Она кивнула.
— Бернер ждет вас.
Он отправил мне последнюю дозу своего убийственного взгляда, затем прошел в кабинет Бернера и со стуком захлопнул за собой дверь.
Я повернулся к Кари Карсте. Она нервно поправила очки. Ей совсем не понравился наш разговора Мюусом. Но он не понравился и мне. Так что тут мы были в одной лодке.
Я подошел к ней, наклонился над столом, уверился, что никто из снующих вокруг людей нас не слышит, и тихо сказал:
— Мне нужно поговорить с тобой.
— О чем? — Она озадаченно посмотрела на меня.
— Об Алексе, — ответил я, наблюдая за сменой выражений на ее лице.

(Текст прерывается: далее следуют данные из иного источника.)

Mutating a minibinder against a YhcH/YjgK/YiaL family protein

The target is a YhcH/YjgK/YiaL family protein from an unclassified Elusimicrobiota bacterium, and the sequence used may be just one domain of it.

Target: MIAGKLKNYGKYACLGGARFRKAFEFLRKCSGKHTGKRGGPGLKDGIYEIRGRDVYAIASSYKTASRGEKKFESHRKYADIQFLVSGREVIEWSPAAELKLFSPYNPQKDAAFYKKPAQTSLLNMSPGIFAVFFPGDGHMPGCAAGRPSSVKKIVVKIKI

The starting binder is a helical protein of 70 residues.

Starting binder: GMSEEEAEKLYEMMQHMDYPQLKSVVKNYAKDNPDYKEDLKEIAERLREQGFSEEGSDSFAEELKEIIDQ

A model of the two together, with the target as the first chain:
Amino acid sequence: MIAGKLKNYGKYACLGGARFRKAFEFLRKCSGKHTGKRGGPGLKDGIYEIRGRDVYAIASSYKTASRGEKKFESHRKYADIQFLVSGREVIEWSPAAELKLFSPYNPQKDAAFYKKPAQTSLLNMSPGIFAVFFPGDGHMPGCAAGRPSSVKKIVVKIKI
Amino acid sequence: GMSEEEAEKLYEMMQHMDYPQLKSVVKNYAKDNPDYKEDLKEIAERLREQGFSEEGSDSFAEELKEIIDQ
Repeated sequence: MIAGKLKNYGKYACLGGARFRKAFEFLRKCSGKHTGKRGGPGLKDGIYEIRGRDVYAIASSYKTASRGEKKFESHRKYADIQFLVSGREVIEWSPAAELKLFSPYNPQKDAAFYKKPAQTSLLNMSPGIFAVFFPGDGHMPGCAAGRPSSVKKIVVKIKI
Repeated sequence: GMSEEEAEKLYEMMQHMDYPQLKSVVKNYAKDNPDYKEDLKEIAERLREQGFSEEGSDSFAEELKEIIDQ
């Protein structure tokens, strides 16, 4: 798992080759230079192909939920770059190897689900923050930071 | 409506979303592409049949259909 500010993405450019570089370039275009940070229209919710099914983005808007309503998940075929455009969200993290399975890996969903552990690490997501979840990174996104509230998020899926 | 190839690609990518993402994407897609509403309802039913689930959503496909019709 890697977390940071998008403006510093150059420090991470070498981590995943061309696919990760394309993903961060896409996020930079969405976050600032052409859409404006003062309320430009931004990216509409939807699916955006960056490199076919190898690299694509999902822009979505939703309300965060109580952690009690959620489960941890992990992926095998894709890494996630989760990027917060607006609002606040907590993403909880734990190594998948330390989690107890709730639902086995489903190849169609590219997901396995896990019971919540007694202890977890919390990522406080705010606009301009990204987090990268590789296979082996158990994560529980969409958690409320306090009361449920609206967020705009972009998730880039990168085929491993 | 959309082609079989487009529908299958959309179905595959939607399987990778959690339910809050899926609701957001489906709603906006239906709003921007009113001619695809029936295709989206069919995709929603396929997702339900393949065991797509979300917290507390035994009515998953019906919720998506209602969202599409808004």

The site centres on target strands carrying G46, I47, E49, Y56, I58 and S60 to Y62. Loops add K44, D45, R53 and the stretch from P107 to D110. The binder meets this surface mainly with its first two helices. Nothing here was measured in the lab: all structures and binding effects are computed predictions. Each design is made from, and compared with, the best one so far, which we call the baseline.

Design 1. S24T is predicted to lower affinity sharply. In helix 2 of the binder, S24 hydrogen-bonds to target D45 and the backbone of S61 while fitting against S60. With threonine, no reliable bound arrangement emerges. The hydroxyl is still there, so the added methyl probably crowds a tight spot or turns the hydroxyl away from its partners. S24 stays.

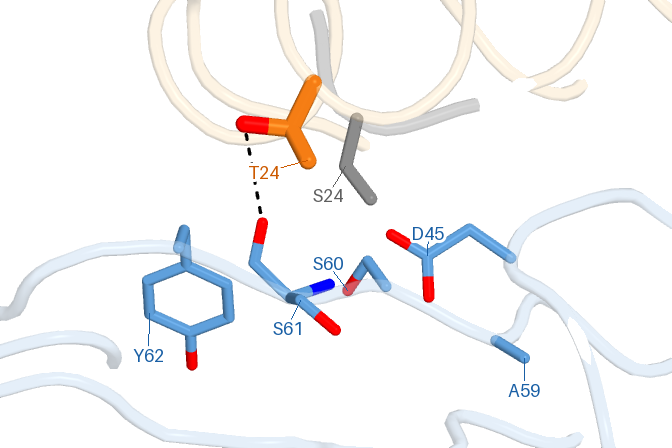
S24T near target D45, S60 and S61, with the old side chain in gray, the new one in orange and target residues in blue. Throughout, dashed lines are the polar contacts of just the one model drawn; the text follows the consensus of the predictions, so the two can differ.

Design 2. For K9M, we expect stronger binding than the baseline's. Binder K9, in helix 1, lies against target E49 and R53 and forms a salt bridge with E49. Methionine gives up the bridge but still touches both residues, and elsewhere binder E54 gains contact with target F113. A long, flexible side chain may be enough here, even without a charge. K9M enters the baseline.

Она быстро оглянулась, кивнула в сторону невысоких конторских перегородок за спиной и повторила:
— А-а-а-лекс?
— Только не делай вид, что ты его не знаешь.
— Я… Не здесь.
— А где?
Она с раздражением посмотрела на меня.
— Я вообще не понимаю, какое…
Я повысил голос.
— Ты расслышала имя? Александр Латор. Он здесь одно время работал.
Она поморщилась.
— О’кей, о’кей. — Похоже было, что она передумала. Потом написала что-то на листке бумаги и протянула его мне. — Это мой адрес. Если ты придешь…
— Сегодня вечером?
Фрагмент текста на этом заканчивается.